We provide a notebook demo.ipynb to demonstrate how to train and test the model with the demo configuration file, as well as how to use exposure control to improve the rendering quality of real-world scenes captured with auto-exposure turned on.
python train.py --opt configs/nerfsyn/chair.yml
Finetuning with cIMLE (Optional)
For real-world scenes where exposure can change between views, we can introduce an additional latent code input into our model and finetune the model using a technique called conditional Implicit Maximum Likelihood Estimation (cIMLE) to control the exposure level of the rendered image, as described in Section 4.4 and Appendix A.8 in the paper. A pre-trained model is required to finetune with exposure control, by running train.py with default configurations. We provide a demo configuration file for the Caterpillar scene from the Tanks and Temples dataset at configs/t2/Caterpillar_exposure_control.yml.

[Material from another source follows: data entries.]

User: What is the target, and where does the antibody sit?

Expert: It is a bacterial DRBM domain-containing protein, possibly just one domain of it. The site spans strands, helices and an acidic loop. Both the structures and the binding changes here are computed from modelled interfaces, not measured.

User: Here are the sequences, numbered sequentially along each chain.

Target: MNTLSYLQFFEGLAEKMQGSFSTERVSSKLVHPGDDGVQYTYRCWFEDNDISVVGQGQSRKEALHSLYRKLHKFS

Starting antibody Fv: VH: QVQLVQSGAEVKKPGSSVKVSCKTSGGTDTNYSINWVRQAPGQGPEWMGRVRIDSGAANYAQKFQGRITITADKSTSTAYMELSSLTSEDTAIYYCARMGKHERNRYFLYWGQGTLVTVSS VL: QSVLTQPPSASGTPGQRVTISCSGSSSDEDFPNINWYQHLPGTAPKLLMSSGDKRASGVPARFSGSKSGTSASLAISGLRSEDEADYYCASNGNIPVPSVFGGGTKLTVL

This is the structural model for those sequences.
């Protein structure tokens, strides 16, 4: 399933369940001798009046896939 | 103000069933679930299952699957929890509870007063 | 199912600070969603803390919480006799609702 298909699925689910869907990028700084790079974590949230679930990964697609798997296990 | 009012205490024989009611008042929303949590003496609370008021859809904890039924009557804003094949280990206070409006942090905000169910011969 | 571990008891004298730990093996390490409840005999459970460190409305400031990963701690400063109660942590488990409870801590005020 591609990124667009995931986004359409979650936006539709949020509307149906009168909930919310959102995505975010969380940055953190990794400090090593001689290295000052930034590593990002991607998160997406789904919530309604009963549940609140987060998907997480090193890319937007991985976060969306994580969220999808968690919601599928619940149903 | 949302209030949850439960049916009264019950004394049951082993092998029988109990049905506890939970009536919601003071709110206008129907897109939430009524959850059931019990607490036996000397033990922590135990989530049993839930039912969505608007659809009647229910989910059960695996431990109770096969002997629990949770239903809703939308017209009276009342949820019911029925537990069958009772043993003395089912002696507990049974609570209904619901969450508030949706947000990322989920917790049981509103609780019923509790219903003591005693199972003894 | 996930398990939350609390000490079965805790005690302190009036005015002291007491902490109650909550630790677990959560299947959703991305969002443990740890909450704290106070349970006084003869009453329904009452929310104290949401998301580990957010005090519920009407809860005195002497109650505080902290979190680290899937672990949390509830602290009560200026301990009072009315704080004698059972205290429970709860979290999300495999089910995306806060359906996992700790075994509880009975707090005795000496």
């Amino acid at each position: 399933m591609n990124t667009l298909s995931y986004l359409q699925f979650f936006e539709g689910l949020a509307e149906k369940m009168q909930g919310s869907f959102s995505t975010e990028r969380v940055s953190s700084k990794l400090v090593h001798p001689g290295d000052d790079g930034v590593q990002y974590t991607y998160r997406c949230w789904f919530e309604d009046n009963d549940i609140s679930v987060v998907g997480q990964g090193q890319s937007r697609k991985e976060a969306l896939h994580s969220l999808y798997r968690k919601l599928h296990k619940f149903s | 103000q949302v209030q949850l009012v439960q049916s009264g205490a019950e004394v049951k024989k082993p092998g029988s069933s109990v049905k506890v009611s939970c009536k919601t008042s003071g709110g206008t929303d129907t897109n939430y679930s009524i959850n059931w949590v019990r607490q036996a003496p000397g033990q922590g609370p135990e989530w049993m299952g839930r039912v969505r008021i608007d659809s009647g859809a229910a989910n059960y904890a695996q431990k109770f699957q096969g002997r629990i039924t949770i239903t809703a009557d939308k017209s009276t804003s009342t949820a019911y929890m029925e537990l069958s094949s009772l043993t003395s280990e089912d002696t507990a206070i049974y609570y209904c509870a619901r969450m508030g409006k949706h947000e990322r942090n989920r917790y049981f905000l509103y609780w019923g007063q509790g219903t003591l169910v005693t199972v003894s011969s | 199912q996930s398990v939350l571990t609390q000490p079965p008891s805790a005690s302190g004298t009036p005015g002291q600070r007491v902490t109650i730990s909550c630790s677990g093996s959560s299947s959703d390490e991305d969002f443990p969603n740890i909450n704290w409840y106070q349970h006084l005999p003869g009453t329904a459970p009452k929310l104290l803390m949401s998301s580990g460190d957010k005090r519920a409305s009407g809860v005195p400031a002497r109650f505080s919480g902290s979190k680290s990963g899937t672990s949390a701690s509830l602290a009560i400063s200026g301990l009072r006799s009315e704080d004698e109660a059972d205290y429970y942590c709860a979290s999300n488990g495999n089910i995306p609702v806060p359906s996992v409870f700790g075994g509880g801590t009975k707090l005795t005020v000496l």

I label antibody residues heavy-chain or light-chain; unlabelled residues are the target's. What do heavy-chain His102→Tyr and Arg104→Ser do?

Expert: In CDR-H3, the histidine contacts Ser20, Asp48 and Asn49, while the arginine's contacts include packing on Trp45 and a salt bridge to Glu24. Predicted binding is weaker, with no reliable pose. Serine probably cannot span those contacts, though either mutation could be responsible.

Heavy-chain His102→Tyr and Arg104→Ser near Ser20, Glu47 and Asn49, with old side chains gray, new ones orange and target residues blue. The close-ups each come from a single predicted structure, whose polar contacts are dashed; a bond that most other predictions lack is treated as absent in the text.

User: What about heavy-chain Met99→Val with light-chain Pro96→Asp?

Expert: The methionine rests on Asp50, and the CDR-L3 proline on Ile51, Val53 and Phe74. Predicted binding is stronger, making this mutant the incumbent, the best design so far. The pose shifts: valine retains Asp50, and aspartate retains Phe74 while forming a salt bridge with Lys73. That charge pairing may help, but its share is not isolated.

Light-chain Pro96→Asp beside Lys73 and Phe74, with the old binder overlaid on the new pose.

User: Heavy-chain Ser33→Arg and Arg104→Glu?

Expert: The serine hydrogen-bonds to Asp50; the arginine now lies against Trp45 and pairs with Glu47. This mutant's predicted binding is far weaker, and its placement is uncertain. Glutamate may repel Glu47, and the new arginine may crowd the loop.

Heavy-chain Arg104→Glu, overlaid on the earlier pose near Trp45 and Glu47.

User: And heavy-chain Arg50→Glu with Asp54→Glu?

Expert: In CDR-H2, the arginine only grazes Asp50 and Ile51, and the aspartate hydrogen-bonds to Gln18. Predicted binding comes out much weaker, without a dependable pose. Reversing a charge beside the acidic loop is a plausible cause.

To finetune a pre-trained model with exposure control, run:
python exposure_control_finetune.py --opt configs/t2/Caterpillar_exposure_control.yml
To evaluate your trained model without the finetuning for exposure control, run:
python test.py --opt configs/nerfsyn/chair.yml
Which gives you rendered images and metrics on the test set.

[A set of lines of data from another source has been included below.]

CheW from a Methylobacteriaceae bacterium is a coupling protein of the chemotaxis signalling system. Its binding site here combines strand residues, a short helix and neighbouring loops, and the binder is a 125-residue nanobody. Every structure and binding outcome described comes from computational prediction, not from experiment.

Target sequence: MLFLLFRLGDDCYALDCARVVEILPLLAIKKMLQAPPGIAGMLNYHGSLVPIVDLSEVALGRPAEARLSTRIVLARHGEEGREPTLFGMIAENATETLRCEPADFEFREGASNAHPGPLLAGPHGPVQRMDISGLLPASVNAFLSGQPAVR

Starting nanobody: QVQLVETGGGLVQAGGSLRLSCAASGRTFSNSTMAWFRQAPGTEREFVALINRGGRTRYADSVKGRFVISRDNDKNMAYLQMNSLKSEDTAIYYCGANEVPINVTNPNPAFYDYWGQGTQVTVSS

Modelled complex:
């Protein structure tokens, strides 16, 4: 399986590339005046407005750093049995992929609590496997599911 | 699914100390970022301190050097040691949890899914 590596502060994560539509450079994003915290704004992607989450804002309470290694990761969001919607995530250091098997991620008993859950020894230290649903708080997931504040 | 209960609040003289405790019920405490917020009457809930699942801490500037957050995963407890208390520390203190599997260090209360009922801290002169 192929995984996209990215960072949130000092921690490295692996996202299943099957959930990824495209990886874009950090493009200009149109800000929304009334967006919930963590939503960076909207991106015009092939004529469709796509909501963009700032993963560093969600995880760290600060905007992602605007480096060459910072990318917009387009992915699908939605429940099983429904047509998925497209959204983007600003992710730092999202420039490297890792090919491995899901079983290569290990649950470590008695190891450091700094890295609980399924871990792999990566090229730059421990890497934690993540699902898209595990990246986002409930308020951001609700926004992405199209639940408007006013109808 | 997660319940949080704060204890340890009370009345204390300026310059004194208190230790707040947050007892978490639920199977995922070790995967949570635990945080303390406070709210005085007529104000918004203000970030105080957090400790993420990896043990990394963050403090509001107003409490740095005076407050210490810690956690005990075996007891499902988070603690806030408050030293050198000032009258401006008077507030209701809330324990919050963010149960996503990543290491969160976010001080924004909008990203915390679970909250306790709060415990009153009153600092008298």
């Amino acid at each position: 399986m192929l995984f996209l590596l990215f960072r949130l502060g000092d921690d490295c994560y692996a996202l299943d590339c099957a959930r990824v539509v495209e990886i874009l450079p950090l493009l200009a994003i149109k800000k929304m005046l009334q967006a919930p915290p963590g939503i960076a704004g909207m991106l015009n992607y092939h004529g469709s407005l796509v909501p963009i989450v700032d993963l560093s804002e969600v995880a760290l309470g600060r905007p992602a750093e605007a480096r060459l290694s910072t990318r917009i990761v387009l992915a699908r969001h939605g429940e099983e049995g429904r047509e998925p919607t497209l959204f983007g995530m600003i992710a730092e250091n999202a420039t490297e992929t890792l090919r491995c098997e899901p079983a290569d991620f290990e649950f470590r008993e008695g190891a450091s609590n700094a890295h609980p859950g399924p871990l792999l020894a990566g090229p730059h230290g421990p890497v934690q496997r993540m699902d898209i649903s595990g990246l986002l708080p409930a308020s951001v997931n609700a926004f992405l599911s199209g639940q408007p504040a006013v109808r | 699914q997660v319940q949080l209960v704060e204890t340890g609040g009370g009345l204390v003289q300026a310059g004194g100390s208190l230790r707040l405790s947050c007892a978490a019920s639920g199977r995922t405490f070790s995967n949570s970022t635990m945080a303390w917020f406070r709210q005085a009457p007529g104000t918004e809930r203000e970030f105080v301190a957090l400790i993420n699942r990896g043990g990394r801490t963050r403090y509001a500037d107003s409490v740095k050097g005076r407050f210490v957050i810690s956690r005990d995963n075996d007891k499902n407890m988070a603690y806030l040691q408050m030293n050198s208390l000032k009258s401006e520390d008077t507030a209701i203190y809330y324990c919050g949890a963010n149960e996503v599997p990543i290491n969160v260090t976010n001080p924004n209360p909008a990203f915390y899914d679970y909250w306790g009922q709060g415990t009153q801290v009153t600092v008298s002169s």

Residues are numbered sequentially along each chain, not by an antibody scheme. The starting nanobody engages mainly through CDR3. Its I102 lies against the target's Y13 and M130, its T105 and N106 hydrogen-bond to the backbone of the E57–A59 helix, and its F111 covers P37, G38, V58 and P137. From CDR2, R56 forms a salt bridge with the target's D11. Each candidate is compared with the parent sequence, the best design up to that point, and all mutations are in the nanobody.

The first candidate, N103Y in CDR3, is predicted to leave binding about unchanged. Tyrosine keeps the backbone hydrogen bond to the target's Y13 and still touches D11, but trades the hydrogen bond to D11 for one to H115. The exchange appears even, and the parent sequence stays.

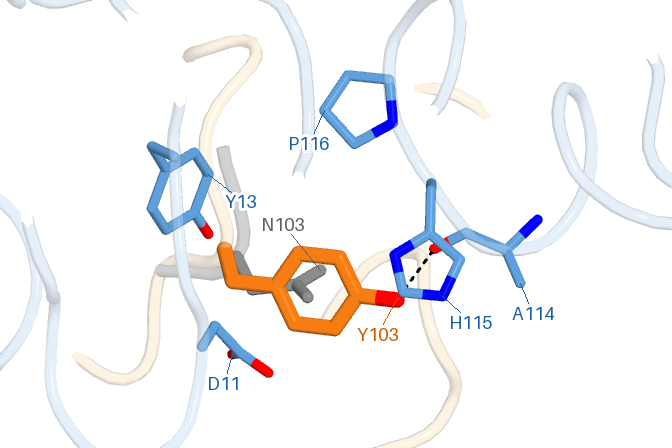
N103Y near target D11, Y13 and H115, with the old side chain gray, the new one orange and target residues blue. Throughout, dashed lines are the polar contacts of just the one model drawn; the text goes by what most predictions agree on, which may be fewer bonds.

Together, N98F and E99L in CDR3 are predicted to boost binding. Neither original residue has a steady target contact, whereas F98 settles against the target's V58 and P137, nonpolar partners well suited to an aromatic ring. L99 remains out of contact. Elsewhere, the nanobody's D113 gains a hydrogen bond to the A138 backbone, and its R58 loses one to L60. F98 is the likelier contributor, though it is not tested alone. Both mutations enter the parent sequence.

With a finetuned model, you can render all the test views with a single random exposure level, by runing:
python test.py --opt configs/t2/Caterpillar_exposure_control.yml --exp
To generate images with different random exposure levels for a single view, run:
python test.py --opt configs/t2/Caterpillar_exposure_control.yml --exp --random --view 0
Note that during testing, the scale of the latent codes should be increased to generate images with more diverse exposures, for example,
python test.py --opt configs/t2/Caterpillar_exposure_control.yml --exp --random --view 0 --scale 8
Once you generate images with different exposure levels, you can interpolate two picked exposure levels by specifiying their index, for example,
python test.py --opt configs/t2/Caterpillar_exposure_control.yml --exp --intrp --view 0 --start_index 0 --end_index 1
We provide pretrained models on NeRF Synthetic and Tanks&Temples datasets here (without finetuning): Google Drive. We also provide a pre-trained model with exposure control on the Caterpillar scene in the Google Drive. To load the pretrained models, please put them under checkpoints/, and change the test.load_path in the config file.
This research was enabled in part by support provided by NSERC, the BC DRI Group and the Digital Research Alliance of Canada.